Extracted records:
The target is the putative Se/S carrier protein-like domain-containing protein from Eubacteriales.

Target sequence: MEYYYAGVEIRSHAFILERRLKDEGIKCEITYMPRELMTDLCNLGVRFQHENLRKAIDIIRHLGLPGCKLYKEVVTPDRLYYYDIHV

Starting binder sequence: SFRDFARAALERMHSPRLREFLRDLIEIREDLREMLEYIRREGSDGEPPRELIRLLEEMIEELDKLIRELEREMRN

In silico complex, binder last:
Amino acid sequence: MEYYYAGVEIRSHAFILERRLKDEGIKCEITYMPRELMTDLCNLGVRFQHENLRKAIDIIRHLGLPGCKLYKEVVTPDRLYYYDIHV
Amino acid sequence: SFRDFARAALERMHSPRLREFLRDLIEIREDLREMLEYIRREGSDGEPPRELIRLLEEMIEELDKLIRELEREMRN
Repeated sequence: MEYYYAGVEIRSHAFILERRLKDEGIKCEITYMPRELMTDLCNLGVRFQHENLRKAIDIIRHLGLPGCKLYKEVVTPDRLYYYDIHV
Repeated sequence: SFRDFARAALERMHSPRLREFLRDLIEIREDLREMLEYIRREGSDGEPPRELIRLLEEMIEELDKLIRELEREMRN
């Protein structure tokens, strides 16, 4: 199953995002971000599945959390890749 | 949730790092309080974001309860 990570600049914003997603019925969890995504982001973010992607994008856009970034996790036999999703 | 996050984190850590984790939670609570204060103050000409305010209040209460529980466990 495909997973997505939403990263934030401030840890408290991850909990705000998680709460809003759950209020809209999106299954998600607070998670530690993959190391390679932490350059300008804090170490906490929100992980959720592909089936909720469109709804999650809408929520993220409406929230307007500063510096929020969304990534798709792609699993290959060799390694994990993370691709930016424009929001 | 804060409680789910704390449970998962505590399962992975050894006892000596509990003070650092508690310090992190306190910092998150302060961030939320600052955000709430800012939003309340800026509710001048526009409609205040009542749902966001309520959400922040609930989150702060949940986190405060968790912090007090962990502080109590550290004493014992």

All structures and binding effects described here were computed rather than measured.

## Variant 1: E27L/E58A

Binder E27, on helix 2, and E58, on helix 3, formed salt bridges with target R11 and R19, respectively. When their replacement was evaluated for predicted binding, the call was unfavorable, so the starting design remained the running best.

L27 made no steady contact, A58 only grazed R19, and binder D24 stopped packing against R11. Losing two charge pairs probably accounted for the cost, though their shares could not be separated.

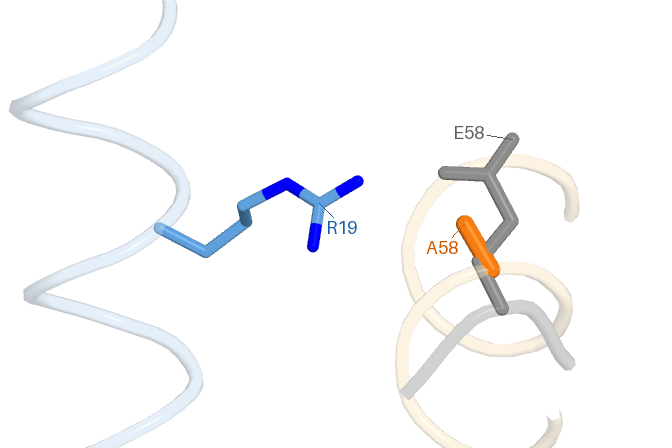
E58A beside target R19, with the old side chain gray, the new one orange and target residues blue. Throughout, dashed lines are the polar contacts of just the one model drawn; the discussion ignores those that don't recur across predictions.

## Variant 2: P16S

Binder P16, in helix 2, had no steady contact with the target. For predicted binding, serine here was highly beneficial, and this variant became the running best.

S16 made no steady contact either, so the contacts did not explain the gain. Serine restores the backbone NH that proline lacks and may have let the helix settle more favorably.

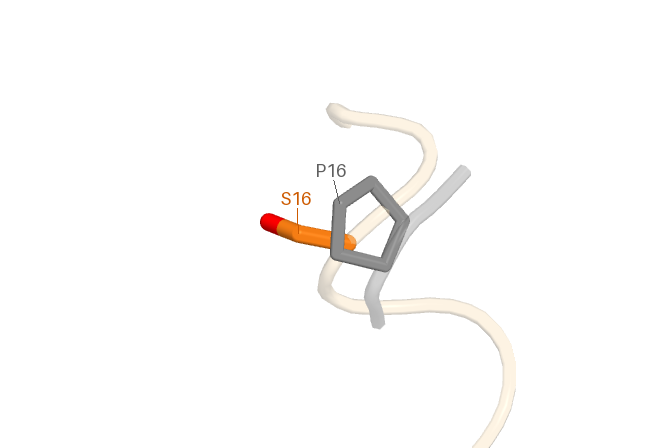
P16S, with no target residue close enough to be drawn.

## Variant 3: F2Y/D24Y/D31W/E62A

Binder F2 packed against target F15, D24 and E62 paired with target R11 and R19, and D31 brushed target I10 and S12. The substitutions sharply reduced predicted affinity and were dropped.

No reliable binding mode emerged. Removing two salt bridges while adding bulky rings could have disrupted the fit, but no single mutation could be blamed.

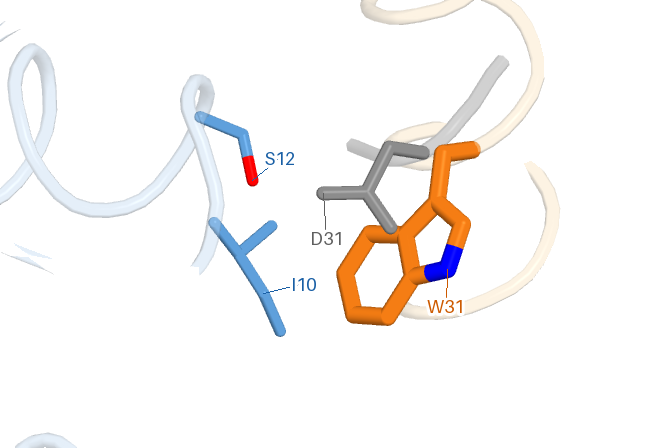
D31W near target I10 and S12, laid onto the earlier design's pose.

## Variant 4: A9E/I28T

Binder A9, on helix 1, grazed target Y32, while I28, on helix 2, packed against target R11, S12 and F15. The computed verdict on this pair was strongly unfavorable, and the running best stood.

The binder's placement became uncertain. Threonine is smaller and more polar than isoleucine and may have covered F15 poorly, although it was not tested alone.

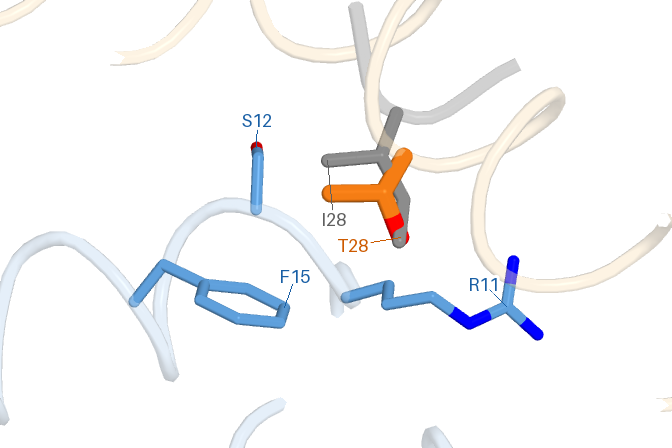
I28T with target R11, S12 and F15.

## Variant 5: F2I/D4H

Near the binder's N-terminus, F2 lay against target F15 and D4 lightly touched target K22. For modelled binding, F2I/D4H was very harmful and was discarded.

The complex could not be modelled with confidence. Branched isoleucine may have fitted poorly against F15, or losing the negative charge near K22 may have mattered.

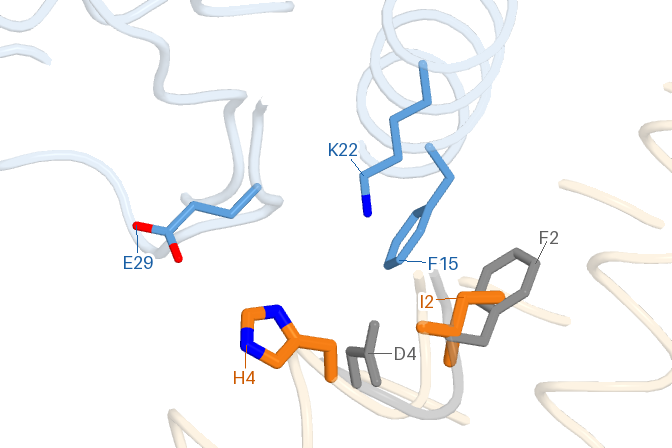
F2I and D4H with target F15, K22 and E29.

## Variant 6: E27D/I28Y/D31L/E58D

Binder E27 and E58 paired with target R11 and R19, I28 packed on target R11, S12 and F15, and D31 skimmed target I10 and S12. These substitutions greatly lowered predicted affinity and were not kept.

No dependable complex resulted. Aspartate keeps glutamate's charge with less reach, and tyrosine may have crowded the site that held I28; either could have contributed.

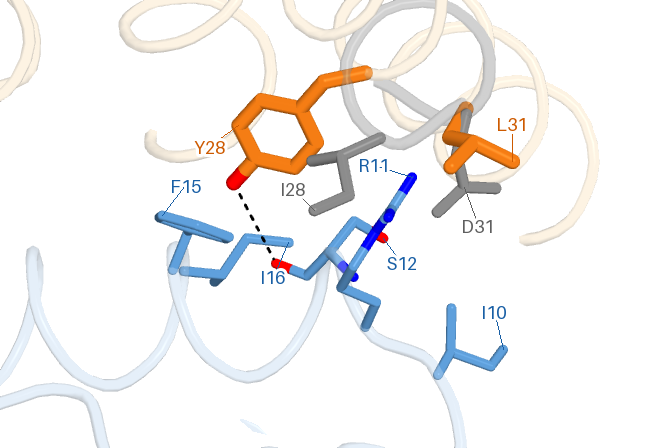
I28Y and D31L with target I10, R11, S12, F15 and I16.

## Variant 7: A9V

TASK PROMPT: Within the lines above, find those holding the word "that" and copy them.

SOLUTION:
E58A beside target R19, with the old side chain gray, the new one orange and target residues blue. Throughout, dashed lines are the polar contacts of just the one model drawn; the discussion ignores those that don't recur across predictions.
S16 made no steady contact either, so the contacts did not explain the gain. Serine restores the backbone NH that proline lacks and may have let the helix settle more favorably.
No dependable complex resulted. Aspartate keeps glutamate's charge with less reach, and tyrosine may have crowded the site that held I28; either could have contributed.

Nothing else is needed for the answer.